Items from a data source
----

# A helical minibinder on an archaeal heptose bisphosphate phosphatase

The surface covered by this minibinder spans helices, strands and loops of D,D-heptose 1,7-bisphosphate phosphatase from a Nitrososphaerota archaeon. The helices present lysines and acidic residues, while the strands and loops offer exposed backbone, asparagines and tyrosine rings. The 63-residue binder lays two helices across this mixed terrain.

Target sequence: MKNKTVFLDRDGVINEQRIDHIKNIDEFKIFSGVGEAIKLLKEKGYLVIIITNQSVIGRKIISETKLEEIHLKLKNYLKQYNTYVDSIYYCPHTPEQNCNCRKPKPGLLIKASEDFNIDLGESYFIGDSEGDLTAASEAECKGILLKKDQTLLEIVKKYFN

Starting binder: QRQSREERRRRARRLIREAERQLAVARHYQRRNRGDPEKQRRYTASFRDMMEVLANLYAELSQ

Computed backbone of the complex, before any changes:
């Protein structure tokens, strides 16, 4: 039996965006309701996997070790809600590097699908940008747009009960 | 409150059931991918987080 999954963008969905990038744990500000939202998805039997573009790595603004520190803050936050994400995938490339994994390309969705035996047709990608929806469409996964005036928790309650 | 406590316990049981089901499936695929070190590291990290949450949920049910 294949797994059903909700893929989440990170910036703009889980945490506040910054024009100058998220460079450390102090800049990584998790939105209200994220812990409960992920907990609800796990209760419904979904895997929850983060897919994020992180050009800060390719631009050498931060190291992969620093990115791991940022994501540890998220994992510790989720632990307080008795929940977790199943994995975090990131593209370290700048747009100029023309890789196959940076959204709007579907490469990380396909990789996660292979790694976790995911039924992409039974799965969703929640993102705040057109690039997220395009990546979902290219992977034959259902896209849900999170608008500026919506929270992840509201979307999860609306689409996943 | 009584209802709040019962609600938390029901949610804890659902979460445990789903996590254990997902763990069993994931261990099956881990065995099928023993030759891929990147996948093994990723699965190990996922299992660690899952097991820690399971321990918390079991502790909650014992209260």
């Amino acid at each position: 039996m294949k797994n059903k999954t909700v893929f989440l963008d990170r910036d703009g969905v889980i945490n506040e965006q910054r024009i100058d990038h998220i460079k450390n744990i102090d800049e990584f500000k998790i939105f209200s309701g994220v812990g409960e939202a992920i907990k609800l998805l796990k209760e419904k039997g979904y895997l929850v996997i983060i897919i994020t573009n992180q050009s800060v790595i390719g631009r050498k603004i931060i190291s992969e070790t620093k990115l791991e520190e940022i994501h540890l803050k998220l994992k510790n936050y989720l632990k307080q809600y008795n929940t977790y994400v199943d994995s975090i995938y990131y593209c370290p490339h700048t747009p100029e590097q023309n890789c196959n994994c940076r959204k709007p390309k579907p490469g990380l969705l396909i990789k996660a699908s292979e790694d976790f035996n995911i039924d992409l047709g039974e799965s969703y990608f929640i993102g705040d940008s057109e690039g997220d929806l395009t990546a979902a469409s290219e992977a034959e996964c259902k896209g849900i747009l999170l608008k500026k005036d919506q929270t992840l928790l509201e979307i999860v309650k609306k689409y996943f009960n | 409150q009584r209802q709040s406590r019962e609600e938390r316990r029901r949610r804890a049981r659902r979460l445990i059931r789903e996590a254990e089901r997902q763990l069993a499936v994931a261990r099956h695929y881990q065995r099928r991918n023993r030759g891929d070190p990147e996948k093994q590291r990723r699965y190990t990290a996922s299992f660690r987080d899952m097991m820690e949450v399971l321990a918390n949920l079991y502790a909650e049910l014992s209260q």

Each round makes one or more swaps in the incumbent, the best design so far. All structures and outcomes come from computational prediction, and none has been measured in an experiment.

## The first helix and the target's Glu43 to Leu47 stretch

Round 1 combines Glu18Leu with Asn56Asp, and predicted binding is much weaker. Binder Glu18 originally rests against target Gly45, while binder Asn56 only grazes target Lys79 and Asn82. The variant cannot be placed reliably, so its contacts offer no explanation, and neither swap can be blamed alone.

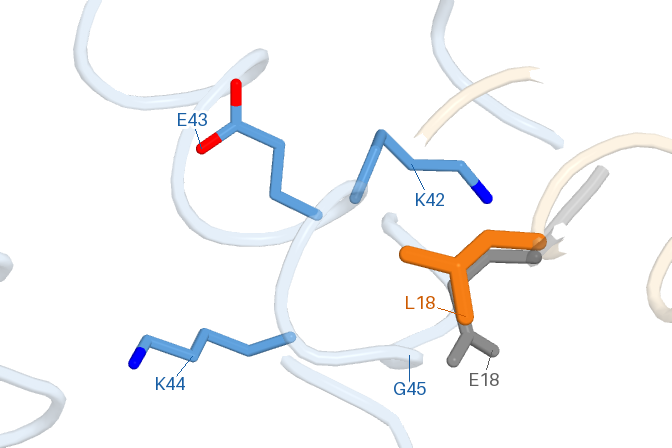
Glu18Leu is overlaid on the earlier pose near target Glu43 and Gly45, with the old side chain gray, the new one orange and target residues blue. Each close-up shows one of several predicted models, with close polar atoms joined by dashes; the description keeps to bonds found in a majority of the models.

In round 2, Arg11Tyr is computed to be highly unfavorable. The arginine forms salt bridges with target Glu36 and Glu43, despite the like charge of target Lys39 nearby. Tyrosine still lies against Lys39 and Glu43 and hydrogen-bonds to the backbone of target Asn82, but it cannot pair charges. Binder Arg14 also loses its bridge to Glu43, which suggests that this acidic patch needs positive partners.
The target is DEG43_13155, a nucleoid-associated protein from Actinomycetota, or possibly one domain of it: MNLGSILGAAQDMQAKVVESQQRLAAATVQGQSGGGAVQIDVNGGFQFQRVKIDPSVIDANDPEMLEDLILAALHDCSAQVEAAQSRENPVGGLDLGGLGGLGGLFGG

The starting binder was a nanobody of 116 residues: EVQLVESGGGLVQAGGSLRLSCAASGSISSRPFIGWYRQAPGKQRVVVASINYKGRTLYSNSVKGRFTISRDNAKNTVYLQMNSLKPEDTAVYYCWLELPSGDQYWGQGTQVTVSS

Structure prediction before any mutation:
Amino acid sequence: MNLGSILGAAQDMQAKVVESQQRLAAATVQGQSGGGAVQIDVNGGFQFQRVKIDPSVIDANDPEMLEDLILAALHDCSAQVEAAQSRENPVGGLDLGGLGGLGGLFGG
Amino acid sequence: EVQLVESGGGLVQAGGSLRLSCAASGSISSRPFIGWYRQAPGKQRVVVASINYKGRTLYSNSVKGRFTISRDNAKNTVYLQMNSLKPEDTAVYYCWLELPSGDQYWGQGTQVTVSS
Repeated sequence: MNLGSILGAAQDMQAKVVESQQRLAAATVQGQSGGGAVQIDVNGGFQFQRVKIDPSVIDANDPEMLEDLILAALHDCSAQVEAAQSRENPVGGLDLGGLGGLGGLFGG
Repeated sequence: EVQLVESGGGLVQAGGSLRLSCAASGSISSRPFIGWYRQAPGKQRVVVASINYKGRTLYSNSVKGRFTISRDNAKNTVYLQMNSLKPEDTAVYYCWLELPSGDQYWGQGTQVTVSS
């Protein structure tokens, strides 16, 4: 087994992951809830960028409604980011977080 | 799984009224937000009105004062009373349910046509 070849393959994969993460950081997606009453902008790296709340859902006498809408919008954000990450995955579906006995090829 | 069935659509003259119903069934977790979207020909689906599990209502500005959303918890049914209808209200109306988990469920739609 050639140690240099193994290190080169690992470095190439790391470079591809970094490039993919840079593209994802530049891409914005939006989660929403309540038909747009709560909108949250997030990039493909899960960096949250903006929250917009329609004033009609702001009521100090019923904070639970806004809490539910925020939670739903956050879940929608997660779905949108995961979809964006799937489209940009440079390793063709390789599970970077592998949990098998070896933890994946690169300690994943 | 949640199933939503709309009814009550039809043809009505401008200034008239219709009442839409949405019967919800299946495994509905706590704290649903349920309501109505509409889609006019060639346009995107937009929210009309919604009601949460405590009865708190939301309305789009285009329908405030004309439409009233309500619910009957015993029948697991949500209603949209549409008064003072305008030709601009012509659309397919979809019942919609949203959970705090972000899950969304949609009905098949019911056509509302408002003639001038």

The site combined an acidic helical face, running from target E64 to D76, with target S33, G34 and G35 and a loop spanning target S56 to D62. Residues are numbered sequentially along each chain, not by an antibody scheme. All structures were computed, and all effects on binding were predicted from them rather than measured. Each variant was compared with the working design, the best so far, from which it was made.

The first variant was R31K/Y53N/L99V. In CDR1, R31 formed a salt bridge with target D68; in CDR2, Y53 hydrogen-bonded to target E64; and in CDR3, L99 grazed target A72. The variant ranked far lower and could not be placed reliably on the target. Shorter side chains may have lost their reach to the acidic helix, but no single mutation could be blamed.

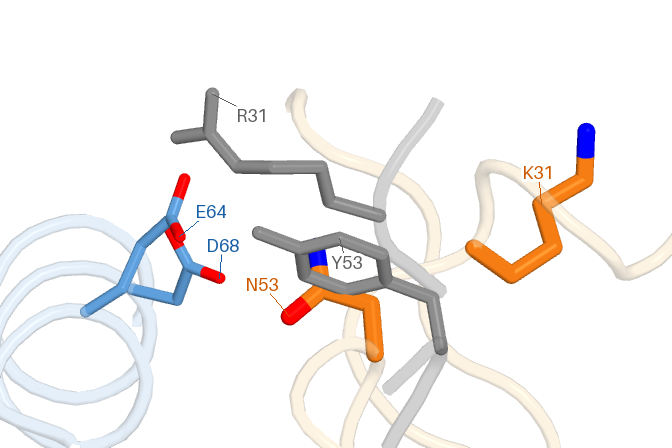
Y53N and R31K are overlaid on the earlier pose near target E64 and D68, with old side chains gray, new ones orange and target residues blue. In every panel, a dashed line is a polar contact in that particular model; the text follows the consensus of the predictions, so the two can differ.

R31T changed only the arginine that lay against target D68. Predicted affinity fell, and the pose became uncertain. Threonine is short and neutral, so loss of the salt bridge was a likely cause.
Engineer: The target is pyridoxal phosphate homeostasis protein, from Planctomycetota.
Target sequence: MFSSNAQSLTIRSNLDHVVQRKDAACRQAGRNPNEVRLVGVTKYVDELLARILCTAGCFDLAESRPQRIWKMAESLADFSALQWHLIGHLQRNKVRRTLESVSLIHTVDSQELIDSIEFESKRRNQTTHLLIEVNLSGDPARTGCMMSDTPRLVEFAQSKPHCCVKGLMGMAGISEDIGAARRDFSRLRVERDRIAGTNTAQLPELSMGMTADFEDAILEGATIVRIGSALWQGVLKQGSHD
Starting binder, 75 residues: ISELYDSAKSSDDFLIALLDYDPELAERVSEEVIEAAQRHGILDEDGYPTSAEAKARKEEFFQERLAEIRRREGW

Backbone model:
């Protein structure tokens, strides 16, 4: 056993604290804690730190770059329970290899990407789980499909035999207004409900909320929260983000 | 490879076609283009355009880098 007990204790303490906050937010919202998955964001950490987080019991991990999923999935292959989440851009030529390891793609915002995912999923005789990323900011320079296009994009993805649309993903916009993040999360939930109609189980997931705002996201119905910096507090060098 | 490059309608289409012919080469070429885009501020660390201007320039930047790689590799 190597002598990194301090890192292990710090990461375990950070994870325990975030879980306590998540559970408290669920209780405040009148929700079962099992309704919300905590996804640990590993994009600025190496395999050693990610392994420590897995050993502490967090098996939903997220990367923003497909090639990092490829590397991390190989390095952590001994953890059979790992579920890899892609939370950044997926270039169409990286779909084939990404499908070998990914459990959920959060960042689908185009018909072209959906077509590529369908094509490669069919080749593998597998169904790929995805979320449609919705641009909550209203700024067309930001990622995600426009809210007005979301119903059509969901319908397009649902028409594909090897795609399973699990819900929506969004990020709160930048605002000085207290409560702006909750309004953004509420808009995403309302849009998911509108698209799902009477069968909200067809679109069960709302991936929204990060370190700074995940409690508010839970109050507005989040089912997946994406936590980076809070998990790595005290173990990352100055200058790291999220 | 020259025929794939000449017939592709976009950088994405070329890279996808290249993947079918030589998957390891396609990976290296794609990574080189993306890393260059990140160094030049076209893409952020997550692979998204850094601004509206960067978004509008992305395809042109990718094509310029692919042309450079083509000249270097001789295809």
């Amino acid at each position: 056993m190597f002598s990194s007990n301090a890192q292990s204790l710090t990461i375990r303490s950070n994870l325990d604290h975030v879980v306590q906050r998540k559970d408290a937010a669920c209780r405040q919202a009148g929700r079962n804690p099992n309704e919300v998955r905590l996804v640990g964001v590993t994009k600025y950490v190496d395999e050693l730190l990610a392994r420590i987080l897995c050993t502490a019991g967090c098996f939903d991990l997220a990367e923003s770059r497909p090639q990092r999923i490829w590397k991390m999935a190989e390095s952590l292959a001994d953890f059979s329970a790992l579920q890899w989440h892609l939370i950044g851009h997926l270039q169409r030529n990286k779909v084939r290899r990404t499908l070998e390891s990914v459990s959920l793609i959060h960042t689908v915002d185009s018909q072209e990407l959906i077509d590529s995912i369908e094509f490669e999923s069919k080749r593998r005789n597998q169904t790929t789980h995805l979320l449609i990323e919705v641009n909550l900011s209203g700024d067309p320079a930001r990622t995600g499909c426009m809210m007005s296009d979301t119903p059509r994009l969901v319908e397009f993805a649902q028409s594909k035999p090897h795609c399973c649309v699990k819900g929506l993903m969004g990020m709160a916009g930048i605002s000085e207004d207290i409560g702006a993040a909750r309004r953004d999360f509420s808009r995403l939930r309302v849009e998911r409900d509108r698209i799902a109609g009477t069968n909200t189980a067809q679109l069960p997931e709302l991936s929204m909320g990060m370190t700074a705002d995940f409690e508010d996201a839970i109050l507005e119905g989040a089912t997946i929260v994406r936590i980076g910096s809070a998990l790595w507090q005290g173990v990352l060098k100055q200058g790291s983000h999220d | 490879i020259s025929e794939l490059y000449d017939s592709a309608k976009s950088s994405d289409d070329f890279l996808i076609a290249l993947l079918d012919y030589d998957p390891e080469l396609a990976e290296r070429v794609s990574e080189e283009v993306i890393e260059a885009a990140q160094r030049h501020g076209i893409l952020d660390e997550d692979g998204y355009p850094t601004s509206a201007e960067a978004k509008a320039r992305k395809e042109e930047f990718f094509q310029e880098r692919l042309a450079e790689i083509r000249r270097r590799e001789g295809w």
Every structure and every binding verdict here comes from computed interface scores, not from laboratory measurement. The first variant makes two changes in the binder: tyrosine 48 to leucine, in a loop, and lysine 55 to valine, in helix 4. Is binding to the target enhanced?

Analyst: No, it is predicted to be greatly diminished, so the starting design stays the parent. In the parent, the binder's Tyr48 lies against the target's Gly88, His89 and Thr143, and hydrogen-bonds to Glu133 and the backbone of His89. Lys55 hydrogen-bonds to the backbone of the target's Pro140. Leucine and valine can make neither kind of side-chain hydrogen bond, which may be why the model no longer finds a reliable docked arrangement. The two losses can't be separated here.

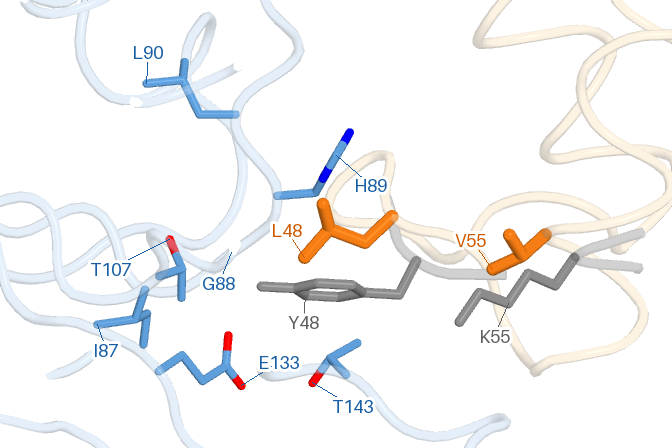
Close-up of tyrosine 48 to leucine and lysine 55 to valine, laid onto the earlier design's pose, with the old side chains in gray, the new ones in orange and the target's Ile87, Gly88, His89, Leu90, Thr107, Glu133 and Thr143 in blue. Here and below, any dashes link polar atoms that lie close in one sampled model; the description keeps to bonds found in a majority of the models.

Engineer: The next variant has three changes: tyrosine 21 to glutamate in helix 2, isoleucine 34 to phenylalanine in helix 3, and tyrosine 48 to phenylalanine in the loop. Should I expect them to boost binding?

----

→ **Task goal**
Copy all lines from the entries that contain the word "polar".

→ **Your solution**
Glu18Leu is overlaid on the earlier pose near target Glu43 and Gly45, with the old side chain gray, the new one orange and target residues blue. Each close-up shows one of several predicted models, with close polar atoms joined by dashes; the description keeps to bonds found in a majority of the models.
Y53N and R31K are overlaid on the earlier pose near target E64 and D68, with old side chains gray, new ones orange and target residues blue. In every panel, a dashed line is a polar contact in that particular model; the text follows the consensus of the predictions, so the two can differ.
Close-up of tyrosine 48 to leucine and lysine 55 to valine, laid onto the earlier design's pose, with the old side chains in gray, the new ones in orange and the target's Ile87, Gly88, His89, Leu90, Thr107, Glu133 and Thr143 in blue. Here and below, any dashes link polar atoms that lie close in one sampled model; the description keeps to bonds found in a majority of the models.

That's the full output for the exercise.